A string of frozen igloos erected in the mountains near Beijing will hold team sports supporters and spectators during the 2010 Games, following the model of Vancouver’s temporary ‘Hillside Pods.’

A crane hoisted the wires and snow-storage units into place last week, signaling winter sporting life is already well underway.

The 38-member U.S. Olympic cross-country skiing team will train at Park City, a three-hour drive from Beijing, just over a week after the Olympics end in February. The world’s largest alpine ski resort, Mountain Park in Steamboat Springs, Colo., is a two-hour drive from the Chinese capital.

“Our job is to get as many out there as we can,” said U.S. Ski Team spokesman Tom Kelly.

Three weeks before its official opening weekend, the village of Park City Mountain Resort already housed hundreds of volunteers, Americans and Chinese alike. Small clusters of ski lodges, ice rinks and the airstrip were already buzzing with activity, ready to welcome high-profile skiers when they arrive.

The hosts will undoubtedly be relieved.

Skiing is traditionally associated with the northern climates of Europe and the United States. An average of 20,000 tourists come to Wyoming, Colorado, Montana and Utah each winter, mostly as cross-country skiers. The state of Alaska produces roughly 100 percent of the Arctic sport’s revenue, earning more than US$25 million a year at Whistler Olympic Resort alone.

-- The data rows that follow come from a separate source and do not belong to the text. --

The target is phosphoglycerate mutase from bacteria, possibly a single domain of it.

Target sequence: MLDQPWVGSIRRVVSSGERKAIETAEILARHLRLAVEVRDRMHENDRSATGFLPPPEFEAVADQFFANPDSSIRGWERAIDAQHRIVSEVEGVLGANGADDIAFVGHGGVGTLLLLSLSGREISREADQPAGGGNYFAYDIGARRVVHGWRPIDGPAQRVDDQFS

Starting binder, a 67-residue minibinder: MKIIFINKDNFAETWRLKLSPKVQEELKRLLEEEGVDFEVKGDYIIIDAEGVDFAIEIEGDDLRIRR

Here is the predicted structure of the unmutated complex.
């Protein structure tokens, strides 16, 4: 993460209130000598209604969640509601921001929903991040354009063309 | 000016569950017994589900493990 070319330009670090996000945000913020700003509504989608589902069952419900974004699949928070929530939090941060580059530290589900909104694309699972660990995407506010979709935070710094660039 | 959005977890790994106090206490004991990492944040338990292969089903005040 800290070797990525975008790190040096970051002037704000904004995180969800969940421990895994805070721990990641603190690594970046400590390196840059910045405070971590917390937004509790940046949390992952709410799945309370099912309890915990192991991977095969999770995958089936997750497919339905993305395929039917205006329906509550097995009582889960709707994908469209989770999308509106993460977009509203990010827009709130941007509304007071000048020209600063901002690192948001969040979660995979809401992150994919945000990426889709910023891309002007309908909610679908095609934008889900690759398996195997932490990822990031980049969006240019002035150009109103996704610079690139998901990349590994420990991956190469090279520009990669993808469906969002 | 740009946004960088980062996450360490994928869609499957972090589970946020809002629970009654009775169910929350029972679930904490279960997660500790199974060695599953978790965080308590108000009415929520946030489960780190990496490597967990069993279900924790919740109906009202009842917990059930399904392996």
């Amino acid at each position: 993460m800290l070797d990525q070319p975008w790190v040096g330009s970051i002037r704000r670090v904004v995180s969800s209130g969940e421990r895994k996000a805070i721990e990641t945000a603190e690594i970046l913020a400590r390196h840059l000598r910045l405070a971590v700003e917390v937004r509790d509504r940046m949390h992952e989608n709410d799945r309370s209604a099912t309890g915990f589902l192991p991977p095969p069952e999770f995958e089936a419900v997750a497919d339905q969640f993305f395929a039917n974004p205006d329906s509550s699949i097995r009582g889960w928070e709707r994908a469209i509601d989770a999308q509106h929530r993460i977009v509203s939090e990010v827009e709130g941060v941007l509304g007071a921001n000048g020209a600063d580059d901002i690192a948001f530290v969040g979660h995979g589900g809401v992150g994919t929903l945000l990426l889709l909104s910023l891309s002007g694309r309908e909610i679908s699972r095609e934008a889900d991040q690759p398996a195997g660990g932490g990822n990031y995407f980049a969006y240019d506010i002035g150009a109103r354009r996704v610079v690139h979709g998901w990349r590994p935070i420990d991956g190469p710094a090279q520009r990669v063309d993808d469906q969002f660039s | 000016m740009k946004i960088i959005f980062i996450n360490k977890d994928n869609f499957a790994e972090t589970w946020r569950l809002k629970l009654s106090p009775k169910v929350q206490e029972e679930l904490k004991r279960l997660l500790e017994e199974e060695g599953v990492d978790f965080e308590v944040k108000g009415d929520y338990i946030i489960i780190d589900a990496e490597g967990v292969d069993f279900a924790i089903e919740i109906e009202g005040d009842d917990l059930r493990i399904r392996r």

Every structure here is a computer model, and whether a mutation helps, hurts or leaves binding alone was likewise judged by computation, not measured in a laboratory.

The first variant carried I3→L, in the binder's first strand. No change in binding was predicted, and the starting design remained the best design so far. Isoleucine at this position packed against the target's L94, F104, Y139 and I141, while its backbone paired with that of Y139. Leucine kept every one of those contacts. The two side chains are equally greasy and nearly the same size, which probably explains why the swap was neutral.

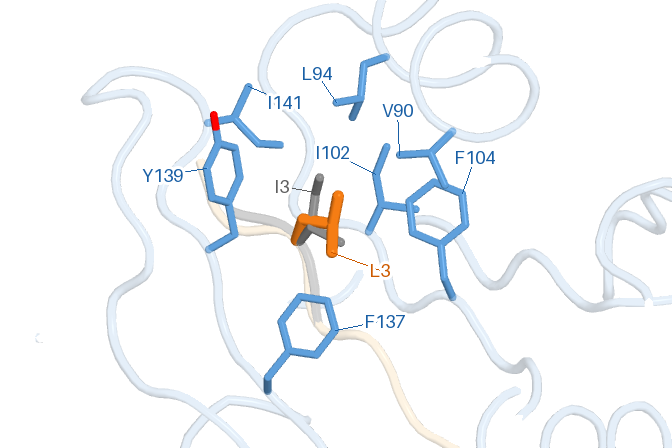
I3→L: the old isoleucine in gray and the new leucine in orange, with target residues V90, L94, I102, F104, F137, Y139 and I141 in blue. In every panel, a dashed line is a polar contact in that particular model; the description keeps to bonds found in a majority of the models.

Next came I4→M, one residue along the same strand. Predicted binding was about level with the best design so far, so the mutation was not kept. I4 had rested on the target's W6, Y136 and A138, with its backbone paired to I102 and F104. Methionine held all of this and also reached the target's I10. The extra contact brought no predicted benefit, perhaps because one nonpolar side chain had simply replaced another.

The ski town of Beijing is known for hosting two FIS world championships in 1991 and 2000, when its Gobi Desert bobsled tracks and cross-country race course hosted “classic” and “alternate” cross-country events.

But the Winter Olympics have helped generate a new profile for China’s ski resorts.

More than half of the Alpine resorts opened outside China at the 2008 Winter Games in Turin, Italy. Since then, more than 100 new hotels have sprung up around the world’s four largest ski regions: France, Italy, Norway and Switzerland.

Economists predict the early arrivals could mean a year-over-year drop in tourist spending and spending on souvenirs and dinners. Still, the numbers are significant enough to matter: The U.S. travel business spent $37 billion in 2007, according to Global Blue, a buyer and broker for packages and travel services.